The Financial Secretary of Hong Kong mentioned in a recent public speech that "with the clarification of the regulatory framework in mainland China, Hong Kong's positioning as an international financial center will become clearer." The "loosening" of mainland regulation and the "improvement" of Hong Kong policies have formed a policy synergy effect.
The scale of assets in mainland China is huge, with infrastructure assets alone exceeding RMB 10 trillion. The realization of some assets going overseas through RWA will bring unprecedented opportunities to Hong Kong. The arrival of policy winds has laid the foundation for Hong Kong to become a global hub for RWA markets.

2. Institutional Infrastructure: RWA Ecosystem in Hong Kong
Hong Kong has established a relatively mature ecosystem in the RWA field.

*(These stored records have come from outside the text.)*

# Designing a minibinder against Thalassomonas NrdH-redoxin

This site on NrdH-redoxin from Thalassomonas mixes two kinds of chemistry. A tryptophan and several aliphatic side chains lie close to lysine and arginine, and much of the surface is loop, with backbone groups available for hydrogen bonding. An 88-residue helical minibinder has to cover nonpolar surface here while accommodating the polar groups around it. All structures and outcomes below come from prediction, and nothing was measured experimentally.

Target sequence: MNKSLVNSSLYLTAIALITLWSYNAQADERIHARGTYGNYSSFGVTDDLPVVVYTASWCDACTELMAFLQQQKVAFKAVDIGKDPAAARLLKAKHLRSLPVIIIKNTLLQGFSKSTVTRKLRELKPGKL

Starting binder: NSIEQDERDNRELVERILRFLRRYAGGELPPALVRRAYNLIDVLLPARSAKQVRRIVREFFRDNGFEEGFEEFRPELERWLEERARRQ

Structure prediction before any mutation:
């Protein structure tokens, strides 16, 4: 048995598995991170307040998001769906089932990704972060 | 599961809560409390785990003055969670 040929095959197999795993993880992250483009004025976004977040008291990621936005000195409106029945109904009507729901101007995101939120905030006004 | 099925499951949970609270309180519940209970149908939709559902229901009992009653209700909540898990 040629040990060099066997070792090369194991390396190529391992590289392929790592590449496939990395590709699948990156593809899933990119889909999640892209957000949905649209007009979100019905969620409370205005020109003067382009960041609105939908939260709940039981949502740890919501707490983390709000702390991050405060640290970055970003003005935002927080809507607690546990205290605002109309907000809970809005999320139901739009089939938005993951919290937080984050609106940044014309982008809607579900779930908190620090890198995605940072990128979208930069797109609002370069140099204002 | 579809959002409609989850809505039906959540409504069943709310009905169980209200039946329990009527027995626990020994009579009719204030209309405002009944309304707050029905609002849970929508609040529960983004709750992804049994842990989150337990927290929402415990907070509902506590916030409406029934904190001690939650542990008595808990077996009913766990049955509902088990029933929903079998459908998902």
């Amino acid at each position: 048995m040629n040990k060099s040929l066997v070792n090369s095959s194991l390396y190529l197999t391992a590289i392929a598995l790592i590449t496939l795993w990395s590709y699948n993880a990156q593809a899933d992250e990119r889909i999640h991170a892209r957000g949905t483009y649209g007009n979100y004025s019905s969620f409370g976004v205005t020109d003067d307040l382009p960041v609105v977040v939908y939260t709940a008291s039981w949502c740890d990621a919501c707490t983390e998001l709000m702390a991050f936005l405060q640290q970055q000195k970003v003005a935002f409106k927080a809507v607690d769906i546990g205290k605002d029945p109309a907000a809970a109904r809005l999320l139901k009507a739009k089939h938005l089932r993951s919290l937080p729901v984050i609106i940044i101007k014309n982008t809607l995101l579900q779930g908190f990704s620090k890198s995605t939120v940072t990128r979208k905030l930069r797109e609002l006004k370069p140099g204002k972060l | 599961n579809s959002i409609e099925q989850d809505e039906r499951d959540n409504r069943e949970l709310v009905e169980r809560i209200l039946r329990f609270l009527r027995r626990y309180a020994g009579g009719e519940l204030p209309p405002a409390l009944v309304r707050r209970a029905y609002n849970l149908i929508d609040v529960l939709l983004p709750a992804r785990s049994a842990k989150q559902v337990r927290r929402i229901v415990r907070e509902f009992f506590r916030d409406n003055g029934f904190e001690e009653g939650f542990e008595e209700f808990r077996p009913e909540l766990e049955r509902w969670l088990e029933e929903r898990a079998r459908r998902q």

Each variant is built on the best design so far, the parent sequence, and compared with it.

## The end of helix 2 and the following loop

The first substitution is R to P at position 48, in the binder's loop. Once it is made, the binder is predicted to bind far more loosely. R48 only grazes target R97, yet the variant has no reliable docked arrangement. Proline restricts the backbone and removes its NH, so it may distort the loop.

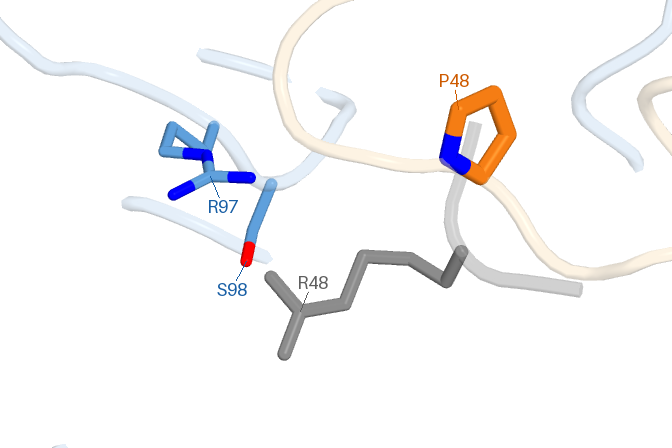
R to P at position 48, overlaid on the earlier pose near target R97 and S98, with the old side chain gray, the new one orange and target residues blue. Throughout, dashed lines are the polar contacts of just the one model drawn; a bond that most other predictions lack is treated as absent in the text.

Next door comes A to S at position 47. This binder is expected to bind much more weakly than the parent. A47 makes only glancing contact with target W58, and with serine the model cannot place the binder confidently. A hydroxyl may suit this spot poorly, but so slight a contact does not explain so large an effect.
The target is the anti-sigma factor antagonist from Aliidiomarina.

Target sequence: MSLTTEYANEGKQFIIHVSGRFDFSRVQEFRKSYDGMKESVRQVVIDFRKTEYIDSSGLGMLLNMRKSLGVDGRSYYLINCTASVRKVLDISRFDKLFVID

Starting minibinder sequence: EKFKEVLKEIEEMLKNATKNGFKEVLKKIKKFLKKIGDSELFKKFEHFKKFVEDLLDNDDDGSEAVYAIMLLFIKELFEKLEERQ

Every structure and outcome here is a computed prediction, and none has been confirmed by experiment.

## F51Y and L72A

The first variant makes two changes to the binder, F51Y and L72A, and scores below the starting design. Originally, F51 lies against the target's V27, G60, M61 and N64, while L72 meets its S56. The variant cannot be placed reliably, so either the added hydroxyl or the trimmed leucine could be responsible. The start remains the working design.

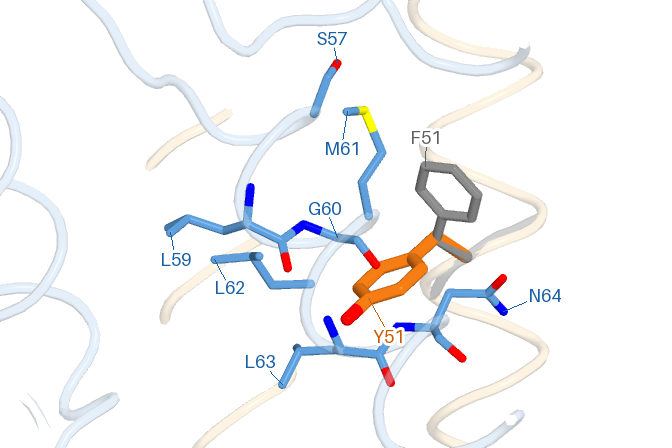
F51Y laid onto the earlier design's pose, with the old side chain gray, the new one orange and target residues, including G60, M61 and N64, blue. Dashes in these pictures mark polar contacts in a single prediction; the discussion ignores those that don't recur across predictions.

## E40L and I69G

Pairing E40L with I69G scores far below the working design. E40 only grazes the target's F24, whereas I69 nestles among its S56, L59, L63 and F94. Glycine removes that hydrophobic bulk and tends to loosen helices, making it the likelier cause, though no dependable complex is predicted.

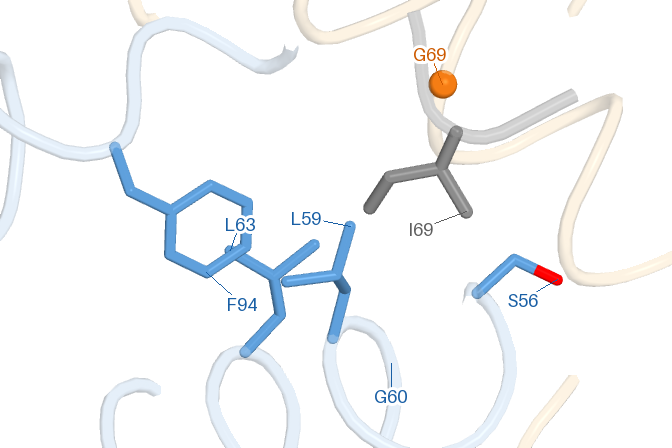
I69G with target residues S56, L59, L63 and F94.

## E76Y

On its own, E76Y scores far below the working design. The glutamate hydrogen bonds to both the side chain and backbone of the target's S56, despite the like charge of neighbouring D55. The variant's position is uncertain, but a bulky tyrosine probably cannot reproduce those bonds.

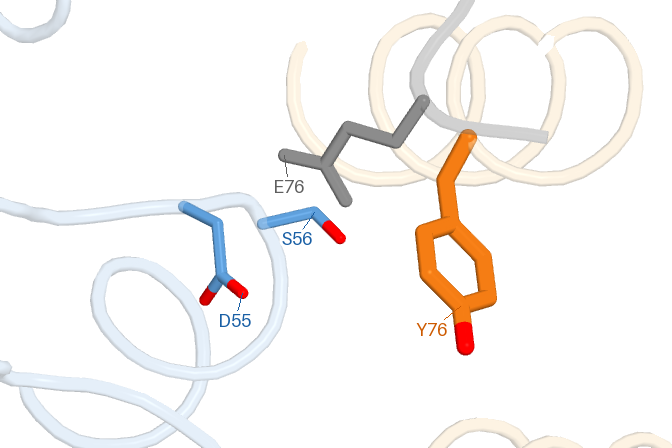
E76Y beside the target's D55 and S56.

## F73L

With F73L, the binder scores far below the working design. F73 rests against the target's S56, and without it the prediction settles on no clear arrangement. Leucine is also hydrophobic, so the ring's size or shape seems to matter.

The new bank capital regulations, which will take effect on January 1, 2026, clearly stipulate the capital requirements for RWA tokens held by banks, providing financial institutions with a legal basis to follow.
The Hong Kong Monetary Authority has received 36 applications for stablecoin licenses, covering a diverse range of entities from traditional banks to fintech companies, demonstrating the market's high recognition of Hong Kong's RWA infrastructure.
At the same time, the Hong Kong government is actively exploring the tokenization of real assets such as international shipping rent that generate stable cash flow. These efforts indicate that Hong Kong is building a full chain RWA service system from asset discovery, compliance auditing, legal consulting to technical support.
3. Bridgehead Effect: Why Hong Kong
Hong Kong's unique "One Country, Two Systems" institutional arrangement gives it an irreplaceable advantage in connecting mainland China with global financial markets. It is not by chance that Hong Kong serves as the "preferred gateway" for mainland Chinese assets to go abroad.
Firstly, Hong Kong has a well-established common law system that is highly compatible with the legal systems of major global financial markets; Secondly, Hong Kong has an international advantage in financial infrastructure, with free flow of funds and abundant financial products providing the soil for its RWA development.
Hong Kong is backed by the vast real economy of mainland China and has the ability to connect with global capital markets. This "dual internal and external" characteristic makes it an ideal springboard for Chinese assets to go global.